> **Assigned task**
Take the lines below from the one with "Tyr63 to Phe, laid" through the one with "## Along the first and third helices" and retype them exactly. Include nothing else, and no pictures.

(Input Opens)

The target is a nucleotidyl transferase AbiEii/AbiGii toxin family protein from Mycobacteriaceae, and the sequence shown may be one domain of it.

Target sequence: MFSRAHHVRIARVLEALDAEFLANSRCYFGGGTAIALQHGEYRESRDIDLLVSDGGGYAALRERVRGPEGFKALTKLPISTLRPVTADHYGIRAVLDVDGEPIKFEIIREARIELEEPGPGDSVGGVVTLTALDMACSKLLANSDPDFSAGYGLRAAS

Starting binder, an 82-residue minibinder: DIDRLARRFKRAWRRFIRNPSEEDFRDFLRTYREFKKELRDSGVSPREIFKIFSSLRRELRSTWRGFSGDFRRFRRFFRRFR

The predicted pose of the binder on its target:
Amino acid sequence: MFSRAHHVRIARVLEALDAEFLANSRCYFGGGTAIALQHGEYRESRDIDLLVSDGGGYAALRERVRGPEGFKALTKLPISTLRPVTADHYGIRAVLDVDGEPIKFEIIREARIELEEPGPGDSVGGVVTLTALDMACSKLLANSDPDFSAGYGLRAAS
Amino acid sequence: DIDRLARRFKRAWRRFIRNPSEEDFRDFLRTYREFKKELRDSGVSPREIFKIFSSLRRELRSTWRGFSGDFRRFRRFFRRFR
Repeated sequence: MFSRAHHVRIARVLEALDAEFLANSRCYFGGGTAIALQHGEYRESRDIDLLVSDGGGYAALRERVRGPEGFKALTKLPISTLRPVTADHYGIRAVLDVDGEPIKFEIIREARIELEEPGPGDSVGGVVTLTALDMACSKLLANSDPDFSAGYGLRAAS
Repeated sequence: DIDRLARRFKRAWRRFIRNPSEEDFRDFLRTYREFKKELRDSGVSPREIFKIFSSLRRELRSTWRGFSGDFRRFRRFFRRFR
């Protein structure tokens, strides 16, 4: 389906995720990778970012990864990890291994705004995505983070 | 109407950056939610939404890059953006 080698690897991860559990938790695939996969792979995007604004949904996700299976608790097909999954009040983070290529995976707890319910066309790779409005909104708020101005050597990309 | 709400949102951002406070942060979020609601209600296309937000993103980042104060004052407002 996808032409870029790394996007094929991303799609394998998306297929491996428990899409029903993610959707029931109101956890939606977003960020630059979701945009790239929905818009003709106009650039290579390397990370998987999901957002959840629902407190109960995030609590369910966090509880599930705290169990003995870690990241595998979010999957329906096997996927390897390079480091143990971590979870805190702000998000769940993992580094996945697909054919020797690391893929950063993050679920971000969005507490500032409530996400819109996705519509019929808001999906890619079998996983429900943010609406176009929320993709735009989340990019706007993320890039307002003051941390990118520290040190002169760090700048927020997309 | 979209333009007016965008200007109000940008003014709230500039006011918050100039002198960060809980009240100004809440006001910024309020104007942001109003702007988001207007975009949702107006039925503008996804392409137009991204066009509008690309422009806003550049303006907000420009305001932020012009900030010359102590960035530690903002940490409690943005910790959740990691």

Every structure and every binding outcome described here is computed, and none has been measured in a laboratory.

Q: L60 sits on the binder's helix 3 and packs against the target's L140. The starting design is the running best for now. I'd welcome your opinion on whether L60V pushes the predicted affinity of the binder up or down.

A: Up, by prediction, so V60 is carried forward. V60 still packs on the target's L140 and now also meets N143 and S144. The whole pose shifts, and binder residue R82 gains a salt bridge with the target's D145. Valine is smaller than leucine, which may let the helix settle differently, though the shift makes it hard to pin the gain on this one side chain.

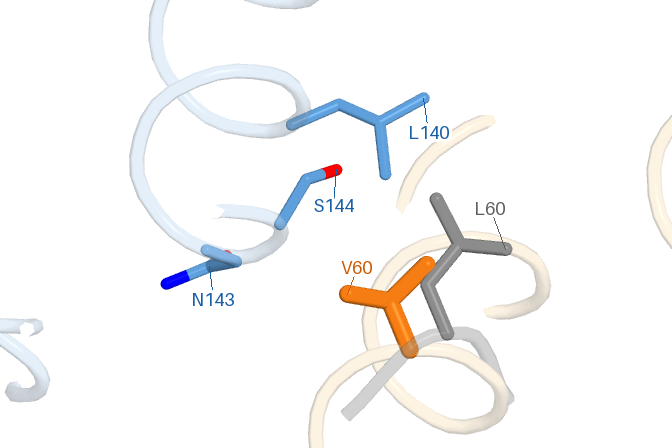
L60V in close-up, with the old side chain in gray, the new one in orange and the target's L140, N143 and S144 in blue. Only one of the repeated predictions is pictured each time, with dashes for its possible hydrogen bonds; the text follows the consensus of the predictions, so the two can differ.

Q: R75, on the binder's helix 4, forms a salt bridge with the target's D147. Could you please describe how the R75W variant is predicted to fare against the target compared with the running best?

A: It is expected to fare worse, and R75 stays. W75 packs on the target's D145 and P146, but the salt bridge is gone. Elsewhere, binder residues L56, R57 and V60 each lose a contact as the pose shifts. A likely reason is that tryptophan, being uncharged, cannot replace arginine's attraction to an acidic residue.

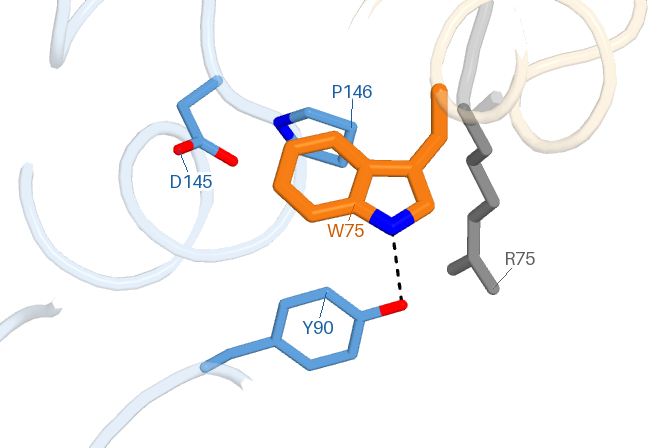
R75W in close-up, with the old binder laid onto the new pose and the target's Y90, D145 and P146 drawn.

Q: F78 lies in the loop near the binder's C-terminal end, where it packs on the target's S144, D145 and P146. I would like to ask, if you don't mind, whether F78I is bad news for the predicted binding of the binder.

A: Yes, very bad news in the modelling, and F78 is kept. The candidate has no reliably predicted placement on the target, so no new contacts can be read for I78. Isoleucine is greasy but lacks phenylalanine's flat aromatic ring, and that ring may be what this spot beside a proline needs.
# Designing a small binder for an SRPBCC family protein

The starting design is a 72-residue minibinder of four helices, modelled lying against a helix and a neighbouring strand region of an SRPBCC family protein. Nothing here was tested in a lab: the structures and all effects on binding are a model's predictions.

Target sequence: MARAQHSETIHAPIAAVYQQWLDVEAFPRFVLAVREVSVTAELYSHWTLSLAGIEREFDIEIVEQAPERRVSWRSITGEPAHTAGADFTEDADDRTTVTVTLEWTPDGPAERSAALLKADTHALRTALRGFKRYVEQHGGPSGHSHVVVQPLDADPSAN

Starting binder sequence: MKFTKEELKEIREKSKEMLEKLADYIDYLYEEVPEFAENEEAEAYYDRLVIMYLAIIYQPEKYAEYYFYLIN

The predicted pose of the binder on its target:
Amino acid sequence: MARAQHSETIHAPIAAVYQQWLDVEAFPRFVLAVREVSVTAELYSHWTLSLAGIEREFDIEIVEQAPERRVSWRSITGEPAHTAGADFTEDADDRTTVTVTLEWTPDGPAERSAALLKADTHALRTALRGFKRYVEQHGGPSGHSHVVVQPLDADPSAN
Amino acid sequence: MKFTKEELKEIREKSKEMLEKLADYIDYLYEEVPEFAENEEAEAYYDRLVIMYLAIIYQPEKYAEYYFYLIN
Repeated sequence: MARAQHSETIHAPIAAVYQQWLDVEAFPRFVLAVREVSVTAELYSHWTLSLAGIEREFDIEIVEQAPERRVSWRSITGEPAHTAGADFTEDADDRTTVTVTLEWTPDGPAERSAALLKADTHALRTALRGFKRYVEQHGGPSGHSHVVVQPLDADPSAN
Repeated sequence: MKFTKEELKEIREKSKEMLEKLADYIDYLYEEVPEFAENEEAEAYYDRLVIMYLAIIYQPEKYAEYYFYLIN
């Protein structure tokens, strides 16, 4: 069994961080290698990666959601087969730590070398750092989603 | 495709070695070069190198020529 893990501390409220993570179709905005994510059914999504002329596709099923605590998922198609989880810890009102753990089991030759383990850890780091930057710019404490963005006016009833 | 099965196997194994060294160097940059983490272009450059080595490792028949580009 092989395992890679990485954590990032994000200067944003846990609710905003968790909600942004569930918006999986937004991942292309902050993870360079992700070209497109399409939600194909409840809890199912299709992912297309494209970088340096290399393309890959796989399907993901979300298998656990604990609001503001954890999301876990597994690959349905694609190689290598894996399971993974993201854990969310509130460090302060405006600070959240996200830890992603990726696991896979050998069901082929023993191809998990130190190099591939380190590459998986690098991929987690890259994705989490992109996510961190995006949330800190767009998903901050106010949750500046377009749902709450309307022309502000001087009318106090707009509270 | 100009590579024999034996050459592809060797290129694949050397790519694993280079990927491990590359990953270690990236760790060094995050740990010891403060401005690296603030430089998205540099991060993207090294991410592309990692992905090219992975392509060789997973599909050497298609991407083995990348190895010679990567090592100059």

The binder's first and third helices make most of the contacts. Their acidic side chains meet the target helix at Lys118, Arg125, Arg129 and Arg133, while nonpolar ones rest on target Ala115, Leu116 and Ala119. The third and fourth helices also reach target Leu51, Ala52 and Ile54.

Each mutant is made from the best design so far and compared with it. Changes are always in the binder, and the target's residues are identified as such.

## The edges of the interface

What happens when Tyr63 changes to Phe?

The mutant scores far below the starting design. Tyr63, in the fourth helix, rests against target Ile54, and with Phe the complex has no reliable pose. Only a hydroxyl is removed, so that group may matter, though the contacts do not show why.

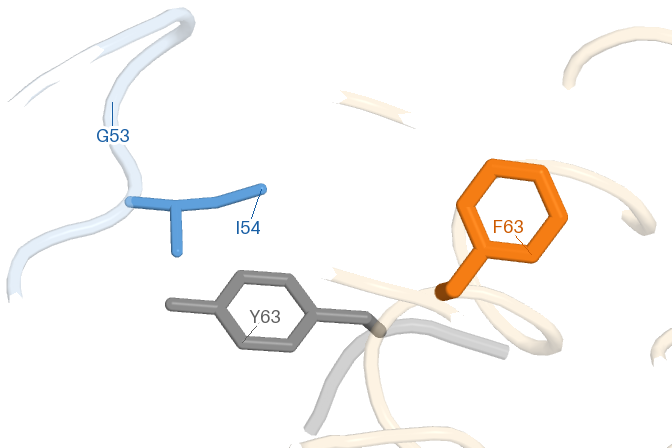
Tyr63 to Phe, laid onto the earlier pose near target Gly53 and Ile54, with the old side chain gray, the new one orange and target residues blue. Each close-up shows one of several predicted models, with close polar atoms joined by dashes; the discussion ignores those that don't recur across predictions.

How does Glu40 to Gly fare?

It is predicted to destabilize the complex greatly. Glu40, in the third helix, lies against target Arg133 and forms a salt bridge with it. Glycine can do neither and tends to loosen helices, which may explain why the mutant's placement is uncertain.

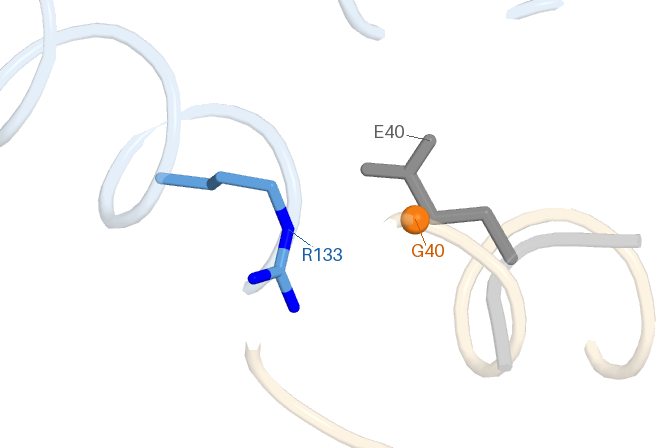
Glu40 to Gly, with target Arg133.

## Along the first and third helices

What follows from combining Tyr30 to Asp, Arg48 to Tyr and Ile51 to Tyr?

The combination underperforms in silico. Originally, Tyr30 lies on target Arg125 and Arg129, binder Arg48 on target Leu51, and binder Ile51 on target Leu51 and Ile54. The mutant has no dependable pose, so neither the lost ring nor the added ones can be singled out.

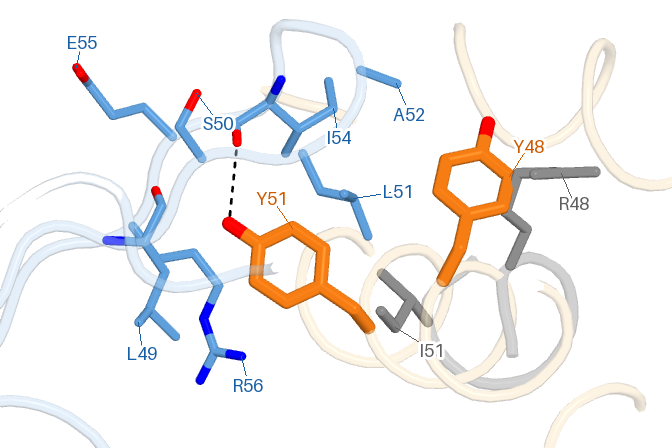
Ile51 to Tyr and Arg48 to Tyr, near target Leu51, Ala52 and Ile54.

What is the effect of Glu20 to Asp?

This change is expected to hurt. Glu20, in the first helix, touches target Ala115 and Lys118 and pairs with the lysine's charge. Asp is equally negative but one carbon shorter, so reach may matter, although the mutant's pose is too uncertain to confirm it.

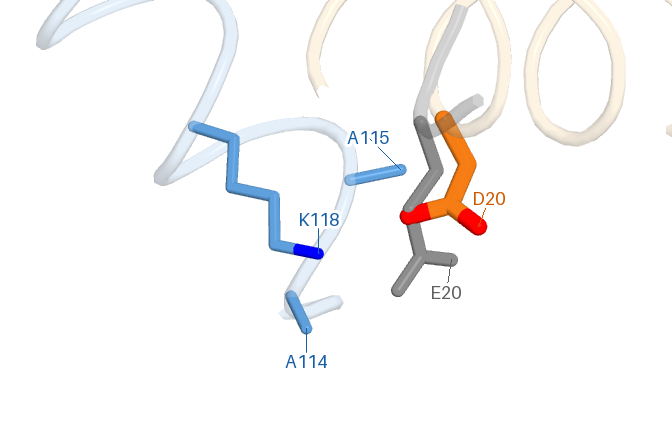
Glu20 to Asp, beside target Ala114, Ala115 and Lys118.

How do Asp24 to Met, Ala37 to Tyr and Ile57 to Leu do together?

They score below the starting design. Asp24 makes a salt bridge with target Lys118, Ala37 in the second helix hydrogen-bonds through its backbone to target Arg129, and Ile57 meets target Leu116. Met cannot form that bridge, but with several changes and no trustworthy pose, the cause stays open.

(Input Closes)

> **Exercise output**
Tyr63 to Phe, laid onto the earlier pose near target Gly53 and Ile54, with the old side chain gray, the new one orange and target residues blue. Each close-up shows one of several predicted models, with close polar atoms joined by dashes; the discussion ignores those that don't recur across predictions.

How does Glu40 to Gly fare?

It is predicted to destabilize the complex greatly. Glu40, in the third helix, lies against target Arg133 and forms a salt bridge with it. Glycine can do neither and tends to loosen helices, which may explain why the mutant's placement is uncertain.

Glu40 to Gly, with target Arg133.

## Along the first and third helices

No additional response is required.